黛兰摸着那小猫,想了想道:“和他在一起也没什么的。”
“你是不是早就喜欢他了。”
“你胡说什么?”她感到自己的语气很虚心,不是的,自己没有的。
孟延宗沮丧道:“我早该想到的。之前我已经有点怀疑,但觉得是自己太敏感。你怎么会喜欢他?我只是没有想到,他一直清心寡欲的样子,竟然也会对你有非分之想。”看见窗口的文殊兰,道:“可不是吗?我真是傻,他没事就要收拾这花,原来是睹物思人。”
黛兰朝那花看了看,他是因为她才种的这花吗?
“可你和他是不会有结果的。当初我和你商量,你说什么也不答应和惜怜一起。
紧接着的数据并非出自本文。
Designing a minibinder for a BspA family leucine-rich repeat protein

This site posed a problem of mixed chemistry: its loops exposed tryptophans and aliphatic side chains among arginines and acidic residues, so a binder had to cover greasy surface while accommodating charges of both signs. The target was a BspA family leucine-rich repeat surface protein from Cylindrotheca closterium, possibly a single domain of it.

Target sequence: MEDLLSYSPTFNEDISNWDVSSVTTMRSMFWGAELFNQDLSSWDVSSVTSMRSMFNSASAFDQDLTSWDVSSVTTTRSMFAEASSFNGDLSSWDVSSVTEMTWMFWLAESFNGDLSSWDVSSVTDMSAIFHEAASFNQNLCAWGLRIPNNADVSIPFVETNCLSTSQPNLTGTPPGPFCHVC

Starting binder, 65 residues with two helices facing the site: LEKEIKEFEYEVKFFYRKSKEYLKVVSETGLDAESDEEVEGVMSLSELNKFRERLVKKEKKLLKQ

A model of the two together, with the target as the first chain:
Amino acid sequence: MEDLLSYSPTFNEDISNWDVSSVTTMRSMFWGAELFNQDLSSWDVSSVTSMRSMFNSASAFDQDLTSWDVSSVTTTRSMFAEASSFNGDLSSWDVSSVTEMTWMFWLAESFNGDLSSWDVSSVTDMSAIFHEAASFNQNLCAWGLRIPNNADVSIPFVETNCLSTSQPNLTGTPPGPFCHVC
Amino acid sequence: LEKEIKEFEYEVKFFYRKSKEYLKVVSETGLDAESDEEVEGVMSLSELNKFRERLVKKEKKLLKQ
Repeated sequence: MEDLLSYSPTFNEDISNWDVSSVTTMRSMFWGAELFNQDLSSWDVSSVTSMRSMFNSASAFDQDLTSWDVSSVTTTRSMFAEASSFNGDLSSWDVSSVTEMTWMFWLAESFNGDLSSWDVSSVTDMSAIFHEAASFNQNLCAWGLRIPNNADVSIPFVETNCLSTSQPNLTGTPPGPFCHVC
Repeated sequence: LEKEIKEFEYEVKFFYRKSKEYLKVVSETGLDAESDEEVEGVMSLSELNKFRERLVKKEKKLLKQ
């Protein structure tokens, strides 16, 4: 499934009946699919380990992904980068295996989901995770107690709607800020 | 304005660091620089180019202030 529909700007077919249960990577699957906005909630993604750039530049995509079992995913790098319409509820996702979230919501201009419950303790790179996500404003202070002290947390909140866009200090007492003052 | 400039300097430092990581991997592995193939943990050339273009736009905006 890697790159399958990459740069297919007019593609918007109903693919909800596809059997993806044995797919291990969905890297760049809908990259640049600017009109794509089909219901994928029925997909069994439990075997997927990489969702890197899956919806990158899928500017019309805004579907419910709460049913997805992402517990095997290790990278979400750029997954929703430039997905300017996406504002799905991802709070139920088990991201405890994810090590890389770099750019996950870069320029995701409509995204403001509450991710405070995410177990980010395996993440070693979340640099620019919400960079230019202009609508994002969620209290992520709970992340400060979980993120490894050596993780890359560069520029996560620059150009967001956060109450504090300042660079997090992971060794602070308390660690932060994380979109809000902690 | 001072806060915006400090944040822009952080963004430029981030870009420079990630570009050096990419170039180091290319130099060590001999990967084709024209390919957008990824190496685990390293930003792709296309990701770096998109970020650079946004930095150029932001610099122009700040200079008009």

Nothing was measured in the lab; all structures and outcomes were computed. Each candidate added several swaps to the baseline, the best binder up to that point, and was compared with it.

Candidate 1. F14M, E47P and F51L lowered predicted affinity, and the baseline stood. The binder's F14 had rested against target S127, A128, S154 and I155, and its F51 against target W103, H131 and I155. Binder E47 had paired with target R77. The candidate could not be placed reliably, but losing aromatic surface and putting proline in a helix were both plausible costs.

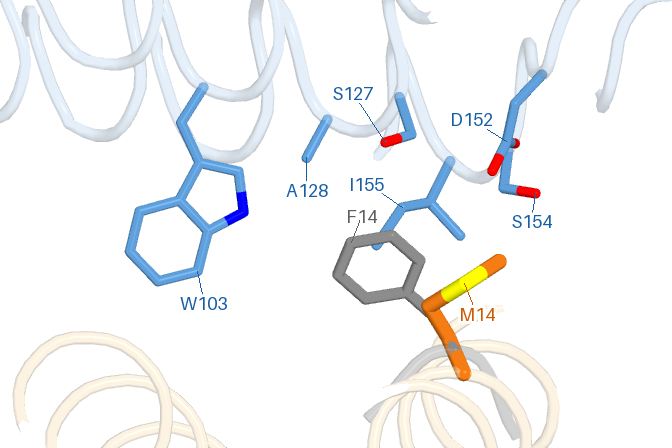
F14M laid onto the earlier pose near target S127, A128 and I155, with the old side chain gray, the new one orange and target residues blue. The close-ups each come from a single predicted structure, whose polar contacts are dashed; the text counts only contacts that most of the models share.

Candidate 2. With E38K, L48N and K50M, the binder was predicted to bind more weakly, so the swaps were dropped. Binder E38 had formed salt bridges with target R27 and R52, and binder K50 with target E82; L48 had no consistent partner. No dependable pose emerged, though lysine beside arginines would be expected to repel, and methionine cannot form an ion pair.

你怎么忍得下给他做妾?”
“我还不是他什么人。”
“那你什么时候走?”
“你是该走了。”
孟延宗不懂,回头见孟惜怜泪眼汪汪的望着他,只得跟她回去。
黛兰这才想起来,她是可以走的,她是自由的,为什么没有想过要走呢?这不是她想的生活,她可以穷可以苦,却不可以没有自己。现在像什么,一只金丝鸟,关在笼子里出不去,一心一意就等着那个人回来。身为妇人身,苦乐系他人,这不是她该有的生活。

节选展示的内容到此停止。